Miércoles 29 de Junio de 2005, Ip nº 115

Martian life might threaten human mission
Por David L Chandler

Before the US sends humans to Mars, it should rule out the possibility of dangerous life forms on the planet, a NASA advisory panel has reported. And it says the only reliable way to do that is with a robotic sample-return mission - which could take more than a decade to implement.

In January 2004, US president George W Bush announced a plan to send astronauts back to the Moon as early as 2015 and eventually on to Mars. In response, NASA's Mars Exploration Program Analysis Group this month issued a report on research needed to certify the safety of such a Mars mission.

One of the panel's top priorities goes well beyond the scope of any mission in NASA's current plans. The panel concluded that no amount of robotic testing on Mars could rule out the possibility of living microbial life at future human landing sites.

So astronauts could inadvertently bring the life back to Earth, with potentially dangerous consequences. "The possibility of transporting a replicating life form to Earth, where it is found to have a negative effect on some aspect of Earth's ecosystem" would present the greatest biological risk, the team wrote.

Secure facility
But that does not mean a human mission hinges on proving Mars is lifeless everywhere - just in the airborne dust, and in the soil around a future landing site, down to whatever depth the astronauts might reach. To check for life there, the panel recommends NASA dispatch a robotic mission to Mars that would return samples of its air and soil to Earth for analysis.

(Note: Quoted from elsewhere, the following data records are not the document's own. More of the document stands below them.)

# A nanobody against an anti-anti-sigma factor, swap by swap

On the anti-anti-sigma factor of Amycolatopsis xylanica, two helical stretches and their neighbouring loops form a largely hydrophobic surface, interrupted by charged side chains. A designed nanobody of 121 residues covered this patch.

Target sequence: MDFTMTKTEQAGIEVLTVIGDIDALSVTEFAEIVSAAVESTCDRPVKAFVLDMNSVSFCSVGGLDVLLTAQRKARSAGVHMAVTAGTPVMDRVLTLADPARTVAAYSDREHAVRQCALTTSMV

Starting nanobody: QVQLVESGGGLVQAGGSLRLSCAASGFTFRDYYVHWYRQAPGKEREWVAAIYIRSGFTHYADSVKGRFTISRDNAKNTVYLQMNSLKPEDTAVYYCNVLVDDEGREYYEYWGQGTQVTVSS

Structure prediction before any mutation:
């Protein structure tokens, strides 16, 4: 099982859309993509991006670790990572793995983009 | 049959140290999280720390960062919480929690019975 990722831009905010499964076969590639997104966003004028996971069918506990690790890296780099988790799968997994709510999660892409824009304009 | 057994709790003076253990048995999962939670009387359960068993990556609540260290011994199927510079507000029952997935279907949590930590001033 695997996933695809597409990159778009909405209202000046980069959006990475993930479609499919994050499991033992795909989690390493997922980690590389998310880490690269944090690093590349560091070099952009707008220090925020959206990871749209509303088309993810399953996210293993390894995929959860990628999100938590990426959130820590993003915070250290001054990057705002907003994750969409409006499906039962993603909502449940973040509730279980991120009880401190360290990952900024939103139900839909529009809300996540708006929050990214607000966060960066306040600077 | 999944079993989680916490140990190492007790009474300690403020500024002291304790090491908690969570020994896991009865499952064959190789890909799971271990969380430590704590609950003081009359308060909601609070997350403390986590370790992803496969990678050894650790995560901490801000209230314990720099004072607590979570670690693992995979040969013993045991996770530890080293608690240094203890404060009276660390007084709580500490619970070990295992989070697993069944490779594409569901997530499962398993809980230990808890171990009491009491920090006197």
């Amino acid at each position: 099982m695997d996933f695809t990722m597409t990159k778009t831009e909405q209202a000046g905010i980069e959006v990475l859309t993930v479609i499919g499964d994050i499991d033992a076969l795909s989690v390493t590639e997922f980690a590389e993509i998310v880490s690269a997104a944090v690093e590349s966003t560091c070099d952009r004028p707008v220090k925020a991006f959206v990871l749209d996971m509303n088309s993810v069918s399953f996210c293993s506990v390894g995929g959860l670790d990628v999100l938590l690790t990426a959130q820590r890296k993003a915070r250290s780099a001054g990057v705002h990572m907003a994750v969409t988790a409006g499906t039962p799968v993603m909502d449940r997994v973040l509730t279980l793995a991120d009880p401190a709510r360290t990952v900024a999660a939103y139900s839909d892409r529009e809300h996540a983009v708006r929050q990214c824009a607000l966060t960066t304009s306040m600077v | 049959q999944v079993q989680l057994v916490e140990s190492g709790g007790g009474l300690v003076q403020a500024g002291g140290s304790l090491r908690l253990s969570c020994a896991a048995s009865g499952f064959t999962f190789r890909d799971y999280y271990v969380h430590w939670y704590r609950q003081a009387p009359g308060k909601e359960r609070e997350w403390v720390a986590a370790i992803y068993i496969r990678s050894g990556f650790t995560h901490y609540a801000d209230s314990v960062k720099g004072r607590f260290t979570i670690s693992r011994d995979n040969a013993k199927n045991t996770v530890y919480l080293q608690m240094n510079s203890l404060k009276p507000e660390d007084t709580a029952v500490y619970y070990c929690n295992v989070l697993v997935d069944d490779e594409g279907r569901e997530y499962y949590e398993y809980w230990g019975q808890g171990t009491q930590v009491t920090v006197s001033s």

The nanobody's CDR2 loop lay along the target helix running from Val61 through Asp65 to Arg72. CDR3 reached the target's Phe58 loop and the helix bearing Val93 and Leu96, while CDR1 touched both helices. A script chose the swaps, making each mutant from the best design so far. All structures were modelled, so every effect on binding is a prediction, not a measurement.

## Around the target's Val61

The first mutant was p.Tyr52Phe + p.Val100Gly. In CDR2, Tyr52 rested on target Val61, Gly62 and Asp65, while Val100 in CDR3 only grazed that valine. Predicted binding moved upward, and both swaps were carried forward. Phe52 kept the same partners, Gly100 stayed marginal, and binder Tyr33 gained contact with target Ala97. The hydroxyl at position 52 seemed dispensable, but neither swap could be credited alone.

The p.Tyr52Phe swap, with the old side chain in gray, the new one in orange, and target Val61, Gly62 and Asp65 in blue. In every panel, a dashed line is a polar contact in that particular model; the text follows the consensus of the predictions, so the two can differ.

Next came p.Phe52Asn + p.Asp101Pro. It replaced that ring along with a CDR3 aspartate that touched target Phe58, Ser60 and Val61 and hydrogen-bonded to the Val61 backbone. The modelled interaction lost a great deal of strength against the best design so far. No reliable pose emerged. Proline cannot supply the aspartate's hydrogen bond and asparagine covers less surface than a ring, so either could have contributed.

"If life is found in any sample, it must be assumed to be hazardous until proven otherwise," the team writes. An earlier NASA report found that handling such samples safely would require a new type of secure facility, which would take an estimated 10 years to design and build.

But the new report suggests such precautions are "what the science community believes is important", says John Rummel, NASA's planetary protection officer in Washington, DC, who is charged with preventing microbes from cross-contaminating planets. He says the effort would be worthwhile because the consequences of a mistake - however unlikely - could be so serious.

Dust and dynamics
The panel's other top priorities are:

• understanding the fine dust on the Martian surface, which might pose problems for machinery as well as for people;

• understanding the dynamics of the upper atmosphere, which could be crucial for a safe spacecraft entry and landing;

• learning about potential sources of water that could be used by human explorers. Water could be broken down into oxygen for breathing and hydrogen for fuel.

These three investigations are well within the scope of existing plans for Mars exploration. In fact, the present Mars rovers Spirit and Opportunity have already gathered useful data on the dust - and may get more of it as Opportunity studies the unusual dune it had been stuck in for six weeks. And the upcoming rover Mars Science Laboratory and Phoenix lander - which will be stationary - will learn even more.


  20/06/2005. New Scientist Magazine.